Hasil temuan itu disampaikan, kata Arjuna, setelah dirinya bersama pengurus DPP GMNI melakukan kajian secara menyeluruh. Ia menilai dalam UU tersebut tidak ada penjelasan secara rinci tentang konsep dan formula seperti apa Upah Minimum Padat Karya diterapkan. Sehingga implementasi dari UU Cipta Kerja ini justru berpotensi menimbulkan polemik dengan aturan yang ambigu.
“Upah Minimum Padat Karya adalah konsep baru yang kami temukan dalam UU Cipta Kerja. Dan kami tidak melihat ada penjelasan secara rinci. Sehingga kami pertanyakan formulanya seperti apa, konsepnya bagaimana. Ini penting menyangkut implementasinya di kemudian hari”, jelas Arjuna, Rabu (14/10/2020).
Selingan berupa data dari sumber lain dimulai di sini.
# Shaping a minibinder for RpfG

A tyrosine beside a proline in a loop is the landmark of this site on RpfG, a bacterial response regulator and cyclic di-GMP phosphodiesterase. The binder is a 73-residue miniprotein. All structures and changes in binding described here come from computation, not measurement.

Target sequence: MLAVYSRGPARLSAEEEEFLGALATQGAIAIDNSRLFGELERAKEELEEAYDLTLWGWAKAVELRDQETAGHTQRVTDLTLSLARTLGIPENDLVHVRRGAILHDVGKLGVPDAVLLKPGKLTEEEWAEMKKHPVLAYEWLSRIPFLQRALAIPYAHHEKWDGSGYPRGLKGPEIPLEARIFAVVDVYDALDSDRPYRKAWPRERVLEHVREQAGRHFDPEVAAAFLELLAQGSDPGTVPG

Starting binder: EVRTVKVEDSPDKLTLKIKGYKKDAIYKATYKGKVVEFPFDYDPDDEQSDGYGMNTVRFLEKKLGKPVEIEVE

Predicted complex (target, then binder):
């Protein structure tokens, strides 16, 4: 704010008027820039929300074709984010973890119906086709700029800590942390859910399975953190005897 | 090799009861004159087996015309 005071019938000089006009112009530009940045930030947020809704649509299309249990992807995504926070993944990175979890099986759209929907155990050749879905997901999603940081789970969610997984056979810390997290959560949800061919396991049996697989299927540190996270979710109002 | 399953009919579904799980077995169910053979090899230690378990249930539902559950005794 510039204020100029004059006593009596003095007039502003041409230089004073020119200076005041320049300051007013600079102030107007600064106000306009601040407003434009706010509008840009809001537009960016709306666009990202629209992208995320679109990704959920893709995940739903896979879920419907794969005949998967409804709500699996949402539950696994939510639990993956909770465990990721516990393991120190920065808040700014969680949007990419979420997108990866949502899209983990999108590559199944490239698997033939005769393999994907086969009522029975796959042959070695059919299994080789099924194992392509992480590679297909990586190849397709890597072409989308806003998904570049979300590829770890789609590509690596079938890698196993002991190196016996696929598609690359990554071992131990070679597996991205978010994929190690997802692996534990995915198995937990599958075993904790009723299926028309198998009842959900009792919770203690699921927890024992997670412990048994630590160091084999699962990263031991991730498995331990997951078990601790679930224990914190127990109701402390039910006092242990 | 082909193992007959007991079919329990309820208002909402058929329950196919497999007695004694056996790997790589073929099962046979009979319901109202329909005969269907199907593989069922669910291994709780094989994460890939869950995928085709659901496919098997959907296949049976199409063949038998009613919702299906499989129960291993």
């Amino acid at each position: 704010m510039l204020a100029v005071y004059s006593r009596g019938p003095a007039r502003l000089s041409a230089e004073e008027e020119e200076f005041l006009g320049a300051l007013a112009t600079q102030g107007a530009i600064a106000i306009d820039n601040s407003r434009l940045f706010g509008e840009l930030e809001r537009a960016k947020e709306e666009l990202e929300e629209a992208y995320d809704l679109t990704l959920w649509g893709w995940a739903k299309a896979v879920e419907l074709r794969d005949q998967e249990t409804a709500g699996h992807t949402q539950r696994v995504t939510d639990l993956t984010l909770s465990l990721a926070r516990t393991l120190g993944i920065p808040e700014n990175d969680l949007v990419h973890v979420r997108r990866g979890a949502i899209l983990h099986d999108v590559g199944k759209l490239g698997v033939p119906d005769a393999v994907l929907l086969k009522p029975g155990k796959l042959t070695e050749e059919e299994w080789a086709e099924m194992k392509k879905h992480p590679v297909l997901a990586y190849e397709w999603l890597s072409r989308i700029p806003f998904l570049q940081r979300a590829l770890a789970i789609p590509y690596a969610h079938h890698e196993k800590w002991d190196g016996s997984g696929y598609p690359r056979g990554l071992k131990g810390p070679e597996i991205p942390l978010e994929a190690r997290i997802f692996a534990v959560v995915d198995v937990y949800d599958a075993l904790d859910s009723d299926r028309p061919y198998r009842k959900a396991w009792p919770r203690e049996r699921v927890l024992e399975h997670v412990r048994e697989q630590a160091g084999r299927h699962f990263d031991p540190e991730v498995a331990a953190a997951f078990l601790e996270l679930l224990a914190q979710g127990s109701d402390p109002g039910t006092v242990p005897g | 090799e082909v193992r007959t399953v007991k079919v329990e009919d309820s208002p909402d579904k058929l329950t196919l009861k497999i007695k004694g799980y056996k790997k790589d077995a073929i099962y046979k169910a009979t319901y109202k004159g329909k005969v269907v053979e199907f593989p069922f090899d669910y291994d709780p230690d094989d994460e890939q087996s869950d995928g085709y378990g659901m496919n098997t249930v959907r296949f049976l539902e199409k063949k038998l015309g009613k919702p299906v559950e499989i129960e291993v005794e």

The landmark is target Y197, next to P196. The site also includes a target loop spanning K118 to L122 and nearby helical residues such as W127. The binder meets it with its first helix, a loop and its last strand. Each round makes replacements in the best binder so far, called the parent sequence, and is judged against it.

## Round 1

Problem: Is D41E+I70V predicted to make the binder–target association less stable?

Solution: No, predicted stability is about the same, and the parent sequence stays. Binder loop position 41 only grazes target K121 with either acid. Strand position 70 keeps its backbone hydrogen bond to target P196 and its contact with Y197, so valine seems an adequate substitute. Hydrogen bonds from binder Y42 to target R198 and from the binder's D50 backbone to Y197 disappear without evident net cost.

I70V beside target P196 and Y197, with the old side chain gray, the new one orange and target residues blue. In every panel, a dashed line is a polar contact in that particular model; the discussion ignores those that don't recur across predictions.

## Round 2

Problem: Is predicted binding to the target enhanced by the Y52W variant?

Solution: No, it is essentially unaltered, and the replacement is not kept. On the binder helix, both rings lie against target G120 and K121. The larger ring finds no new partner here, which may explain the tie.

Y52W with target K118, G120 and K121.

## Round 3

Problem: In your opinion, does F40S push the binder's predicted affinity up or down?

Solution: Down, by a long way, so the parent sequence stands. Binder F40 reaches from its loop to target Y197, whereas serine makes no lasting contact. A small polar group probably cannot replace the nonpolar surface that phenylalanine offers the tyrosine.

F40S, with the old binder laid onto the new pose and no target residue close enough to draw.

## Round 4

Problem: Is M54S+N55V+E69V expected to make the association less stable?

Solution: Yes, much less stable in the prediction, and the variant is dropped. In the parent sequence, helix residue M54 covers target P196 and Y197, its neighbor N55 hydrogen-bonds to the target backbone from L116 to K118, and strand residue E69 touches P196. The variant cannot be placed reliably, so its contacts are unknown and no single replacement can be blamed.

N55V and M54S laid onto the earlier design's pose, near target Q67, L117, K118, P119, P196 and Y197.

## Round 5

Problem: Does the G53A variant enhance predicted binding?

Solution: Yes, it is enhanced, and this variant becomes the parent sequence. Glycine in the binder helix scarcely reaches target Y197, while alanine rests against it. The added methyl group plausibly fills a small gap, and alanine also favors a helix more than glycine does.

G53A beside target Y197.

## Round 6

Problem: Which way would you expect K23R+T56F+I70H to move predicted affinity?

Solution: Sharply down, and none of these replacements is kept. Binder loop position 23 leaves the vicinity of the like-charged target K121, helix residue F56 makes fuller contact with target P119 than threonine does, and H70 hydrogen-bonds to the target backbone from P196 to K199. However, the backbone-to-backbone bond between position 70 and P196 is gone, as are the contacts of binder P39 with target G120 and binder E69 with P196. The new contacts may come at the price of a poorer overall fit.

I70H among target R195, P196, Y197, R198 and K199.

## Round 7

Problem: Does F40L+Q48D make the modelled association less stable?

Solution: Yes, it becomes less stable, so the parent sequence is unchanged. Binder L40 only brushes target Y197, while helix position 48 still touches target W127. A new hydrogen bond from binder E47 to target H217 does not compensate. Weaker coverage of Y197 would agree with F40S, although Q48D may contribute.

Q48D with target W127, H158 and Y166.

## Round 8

Adanya konsep Upah Minimum Padat Karya yang tidak dirinci dalam UU Cipta Kerja, lanjut Arjuna, justru bertentangan dengan tujuan Omnibus Law itu sendiri. Sebab, semangat dan tujuan dari Omnisbu Law itu untuk menyederhanakan peraturan dan memberi kepastian hukum. Sementara upah minimum padat karya di dalam UU yang baru disahkan ini, jelas Arjuna, hanya tercantum bahwa ketentuan lebih lanjut mengenai upah minimum industri padat karya dan formula tertentu diatur dalam Peraturan Pemerintah.
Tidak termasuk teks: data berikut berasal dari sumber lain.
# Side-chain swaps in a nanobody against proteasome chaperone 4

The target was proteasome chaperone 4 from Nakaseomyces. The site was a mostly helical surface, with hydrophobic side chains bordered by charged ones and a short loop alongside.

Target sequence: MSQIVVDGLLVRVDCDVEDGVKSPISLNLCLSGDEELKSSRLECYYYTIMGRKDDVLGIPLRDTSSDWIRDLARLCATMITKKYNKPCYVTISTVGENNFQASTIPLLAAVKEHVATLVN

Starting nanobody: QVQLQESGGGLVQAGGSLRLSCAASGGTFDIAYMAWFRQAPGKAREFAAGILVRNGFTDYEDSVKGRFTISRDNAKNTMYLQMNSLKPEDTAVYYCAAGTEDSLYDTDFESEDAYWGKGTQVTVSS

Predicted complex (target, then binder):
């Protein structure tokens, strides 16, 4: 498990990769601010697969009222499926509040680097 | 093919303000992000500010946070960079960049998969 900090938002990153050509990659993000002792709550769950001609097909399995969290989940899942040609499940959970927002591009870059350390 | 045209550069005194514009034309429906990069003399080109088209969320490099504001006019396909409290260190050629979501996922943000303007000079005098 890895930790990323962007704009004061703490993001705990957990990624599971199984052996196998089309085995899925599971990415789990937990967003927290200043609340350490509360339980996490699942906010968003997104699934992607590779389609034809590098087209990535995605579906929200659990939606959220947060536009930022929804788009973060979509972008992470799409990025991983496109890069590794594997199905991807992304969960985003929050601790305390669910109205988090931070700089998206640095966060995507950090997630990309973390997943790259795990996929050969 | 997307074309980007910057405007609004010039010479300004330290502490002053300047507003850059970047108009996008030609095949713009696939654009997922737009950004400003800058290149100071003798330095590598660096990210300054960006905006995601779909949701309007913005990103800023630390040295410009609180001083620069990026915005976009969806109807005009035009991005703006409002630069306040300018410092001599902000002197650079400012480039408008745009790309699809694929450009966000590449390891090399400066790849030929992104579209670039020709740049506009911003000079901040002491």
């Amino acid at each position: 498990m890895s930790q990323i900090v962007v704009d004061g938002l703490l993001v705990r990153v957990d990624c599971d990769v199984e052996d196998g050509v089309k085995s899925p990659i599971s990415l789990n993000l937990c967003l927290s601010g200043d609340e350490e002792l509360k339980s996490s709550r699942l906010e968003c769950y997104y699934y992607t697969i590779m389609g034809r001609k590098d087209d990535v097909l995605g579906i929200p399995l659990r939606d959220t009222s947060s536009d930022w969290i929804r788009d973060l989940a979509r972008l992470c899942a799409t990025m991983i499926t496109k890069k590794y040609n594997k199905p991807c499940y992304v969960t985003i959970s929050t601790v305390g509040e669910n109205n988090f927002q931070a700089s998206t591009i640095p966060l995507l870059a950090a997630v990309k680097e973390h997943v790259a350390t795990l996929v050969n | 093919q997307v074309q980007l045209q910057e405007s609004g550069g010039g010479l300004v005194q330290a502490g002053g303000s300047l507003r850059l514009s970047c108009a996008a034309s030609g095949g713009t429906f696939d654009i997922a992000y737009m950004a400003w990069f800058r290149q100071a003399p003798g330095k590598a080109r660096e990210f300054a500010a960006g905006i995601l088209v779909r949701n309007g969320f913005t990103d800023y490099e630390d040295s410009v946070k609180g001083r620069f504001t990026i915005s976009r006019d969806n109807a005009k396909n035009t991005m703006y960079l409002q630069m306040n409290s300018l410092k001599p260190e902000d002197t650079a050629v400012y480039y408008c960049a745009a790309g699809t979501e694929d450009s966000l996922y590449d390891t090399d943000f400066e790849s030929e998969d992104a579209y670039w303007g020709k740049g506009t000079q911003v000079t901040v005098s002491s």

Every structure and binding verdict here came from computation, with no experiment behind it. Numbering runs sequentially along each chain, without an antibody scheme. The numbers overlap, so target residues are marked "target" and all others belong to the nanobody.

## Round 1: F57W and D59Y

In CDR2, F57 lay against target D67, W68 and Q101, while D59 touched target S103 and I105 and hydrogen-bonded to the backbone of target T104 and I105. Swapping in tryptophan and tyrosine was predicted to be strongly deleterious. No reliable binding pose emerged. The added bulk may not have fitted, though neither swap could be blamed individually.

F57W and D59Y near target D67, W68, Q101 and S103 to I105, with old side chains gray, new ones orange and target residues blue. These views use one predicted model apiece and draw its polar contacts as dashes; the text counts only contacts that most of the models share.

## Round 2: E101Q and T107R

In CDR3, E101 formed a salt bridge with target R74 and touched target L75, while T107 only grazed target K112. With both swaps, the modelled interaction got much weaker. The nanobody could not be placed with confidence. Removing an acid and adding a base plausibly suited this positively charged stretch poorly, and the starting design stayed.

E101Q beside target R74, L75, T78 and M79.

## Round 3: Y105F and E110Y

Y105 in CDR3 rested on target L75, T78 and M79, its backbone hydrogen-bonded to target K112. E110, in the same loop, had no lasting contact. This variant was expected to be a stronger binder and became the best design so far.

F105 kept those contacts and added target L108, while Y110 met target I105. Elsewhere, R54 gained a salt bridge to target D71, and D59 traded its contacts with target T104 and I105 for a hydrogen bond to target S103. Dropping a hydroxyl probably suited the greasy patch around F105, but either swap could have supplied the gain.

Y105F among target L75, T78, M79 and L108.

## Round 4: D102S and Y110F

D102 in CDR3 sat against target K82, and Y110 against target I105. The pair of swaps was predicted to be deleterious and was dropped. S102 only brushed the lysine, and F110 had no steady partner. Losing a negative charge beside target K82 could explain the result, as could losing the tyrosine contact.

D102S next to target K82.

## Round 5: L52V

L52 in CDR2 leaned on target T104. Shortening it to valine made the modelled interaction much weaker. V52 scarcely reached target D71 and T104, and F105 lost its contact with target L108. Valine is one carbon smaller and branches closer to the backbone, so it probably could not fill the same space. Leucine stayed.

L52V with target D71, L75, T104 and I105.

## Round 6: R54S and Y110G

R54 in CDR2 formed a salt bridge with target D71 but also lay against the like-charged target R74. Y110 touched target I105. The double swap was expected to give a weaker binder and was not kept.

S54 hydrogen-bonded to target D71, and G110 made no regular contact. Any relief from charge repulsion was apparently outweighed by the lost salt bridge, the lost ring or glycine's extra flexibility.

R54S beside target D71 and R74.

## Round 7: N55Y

“Tidak ada penjelasan rinci. Hanya disebutkan ketentuan lebih lanjut akan diatur dalam Peraturan Pemerintah. Artinya, ini lagi-lagi memperpanjang alur pengaturan upah minimum ke ketentuan yang lain, yang mana berpotensi menyebabkan ketidakpastian hukum”, tambah Arjuna
Selain itu Arjuna menegaskan, pihaknya menyayangkan makanisme Tripartit yang berkaitan dengan Pemutusan Hubungan Kerja (PHK) hilang dari UU Cipta Kerja. Terbukti dalam pasal 141, katanya, berbunyi ‘Pemutusan Hubungan Kerja Dilaksanakan Berdasarkan Kesepakatan Antara Pengusaha dengan Buruh/pekerja.
Peran pemerintah baik pusat hingga ke daerah, tambah Arjuna, dihilangkan dalam penyelesaian perselisihan industri antara pihak organisasi Buruh dengan Pengusaha. Itu artinya, kata arjuna, tanggung jawab pemerintah dalam mengupayakan agar tidak terjadi PHK menjadi hilang. Sehingga PHK dengan aturan yang baru ini menjadi urusan private antara buruh dan pengusaha.
“Kami menyayangkan hilangnya mekanisme tripartit dalam hubungan industrial. Padahal peran pemerintah dibutuhkan untuk melindungi pekerja dari watak eksesif modal/investasi. Karena dasar negara kita masih Pancasila, yang artinya Negara punya tanggung jawab melindungi warganya dan Pemerintah memegang kontrol atas arus investasi. Sehingga tidak merugikan rakyat Indonesia”, tutup Arjuna.